The best results I ever had when I was dosing 2-4x Flourish, plus 40ml of Seasol (seaweed extract food for gardens sold everywhere in Aus)
And I think that the Flourish's super low traces was enough and not toxic, but the iron that came from the Seasol (0.16ppm per week) was working. But seasol makes your water super dark and the axolotls seemed to freak a bit, so I went the dry chemical route.
So again, I am gathering that Fe needs to stay at the more typical levels, but all other traces need to be super low in non co2. I have read a few other threaded on the net that suggest a similar thing, micros become toxic easily , but iron dosed separately is still a requirement, one thread a person with co2 had all the same symptoms but it was a combo of too much micros and not enough PO4. So I guess the micros look again to be my problem.

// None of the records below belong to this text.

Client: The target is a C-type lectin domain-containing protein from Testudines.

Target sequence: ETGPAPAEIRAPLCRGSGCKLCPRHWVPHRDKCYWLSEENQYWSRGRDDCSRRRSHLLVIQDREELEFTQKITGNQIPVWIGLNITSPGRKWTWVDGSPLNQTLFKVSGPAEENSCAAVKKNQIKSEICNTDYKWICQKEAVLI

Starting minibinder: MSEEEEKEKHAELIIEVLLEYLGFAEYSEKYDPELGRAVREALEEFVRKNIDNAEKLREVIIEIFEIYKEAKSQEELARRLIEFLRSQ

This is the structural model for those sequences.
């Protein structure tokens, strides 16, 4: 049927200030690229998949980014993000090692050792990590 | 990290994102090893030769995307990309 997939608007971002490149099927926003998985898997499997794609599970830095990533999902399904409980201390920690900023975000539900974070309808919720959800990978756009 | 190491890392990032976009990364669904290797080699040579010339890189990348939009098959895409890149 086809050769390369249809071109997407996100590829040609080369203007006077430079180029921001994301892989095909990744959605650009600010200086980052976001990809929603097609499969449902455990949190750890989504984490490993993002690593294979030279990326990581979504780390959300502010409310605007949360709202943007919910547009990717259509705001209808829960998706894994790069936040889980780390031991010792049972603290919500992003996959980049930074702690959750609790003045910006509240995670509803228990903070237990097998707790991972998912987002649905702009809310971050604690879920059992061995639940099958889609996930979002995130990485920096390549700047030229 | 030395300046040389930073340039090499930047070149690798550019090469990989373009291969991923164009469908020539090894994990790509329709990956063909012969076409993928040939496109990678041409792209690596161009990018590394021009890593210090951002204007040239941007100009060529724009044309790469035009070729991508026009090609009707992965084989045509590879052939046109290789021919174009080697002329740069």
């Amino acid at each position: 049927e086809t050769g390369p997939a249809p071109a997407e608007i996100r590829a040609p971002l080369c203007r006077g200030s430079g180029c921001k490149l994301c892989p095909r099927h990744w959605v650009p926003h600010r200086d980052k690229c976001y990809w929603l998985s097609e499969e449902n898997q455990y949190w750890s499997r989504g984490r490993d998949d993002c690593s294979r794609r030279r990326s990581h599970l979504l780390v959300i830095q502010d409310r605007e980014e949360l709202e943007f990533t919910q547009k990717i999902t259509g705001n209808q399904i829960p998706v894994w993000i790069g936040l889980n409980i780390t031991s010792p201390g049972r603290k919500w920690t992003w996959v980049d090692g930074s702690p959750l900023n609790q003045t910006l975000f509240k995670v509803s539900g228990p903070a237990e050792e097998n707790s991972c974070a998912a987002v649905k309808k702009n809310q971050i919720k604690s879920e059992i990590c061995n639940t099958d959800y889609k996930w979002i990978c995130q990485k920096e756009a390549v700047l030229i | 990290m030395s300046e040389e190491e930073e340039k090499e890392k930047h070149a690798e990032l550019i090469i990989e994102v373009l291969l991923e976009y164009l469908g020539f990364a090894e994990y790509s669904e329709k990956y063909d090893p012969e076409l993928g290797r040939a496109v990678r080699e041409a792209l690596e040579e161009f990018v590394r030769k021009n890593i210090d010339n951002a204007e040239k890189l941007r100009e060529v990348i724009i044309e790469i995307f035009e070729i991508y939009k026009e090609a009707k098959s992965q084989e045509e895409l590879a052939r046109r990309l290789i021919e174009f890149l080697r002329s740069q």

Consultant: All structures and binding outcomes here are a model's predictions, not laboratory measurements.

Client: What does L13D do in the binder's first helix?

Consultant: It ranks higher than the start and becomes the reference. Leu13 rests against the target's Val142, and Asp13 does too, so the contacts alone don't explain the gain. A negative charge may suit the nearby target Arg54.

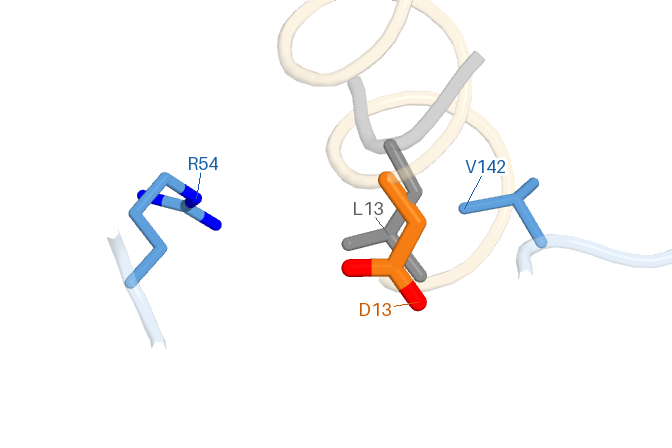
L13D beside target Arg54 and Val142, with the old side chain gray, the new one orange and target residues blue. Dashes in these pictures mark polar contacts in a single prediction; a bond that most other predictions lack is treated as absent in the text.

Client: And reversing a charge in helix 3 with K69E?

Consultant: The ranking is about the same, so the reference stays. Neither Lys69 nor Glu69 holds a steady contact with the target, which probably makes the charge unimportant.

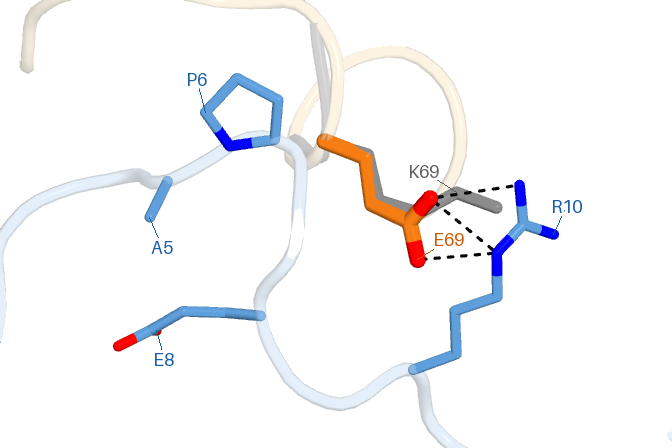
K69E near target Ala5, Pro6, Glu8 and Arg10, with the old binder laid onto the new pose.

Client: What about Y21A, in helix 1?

I just stated this routine on this hypothesis and will see how it goes. If this is indeed the case, then why are the ideal ratios of micros and Fe which is a micro are so far off in reality compared to scientific literature, and secondly, if this is a common issue which it seems it is, then why do micro mixes use Fe as the dosing proxy when all the other traces are the ones to be careful of and doubly so when they are so toxic so easily, where iron isn't really unless at magnitudes higher than normal.
Thanks in advance for any advice or ideas.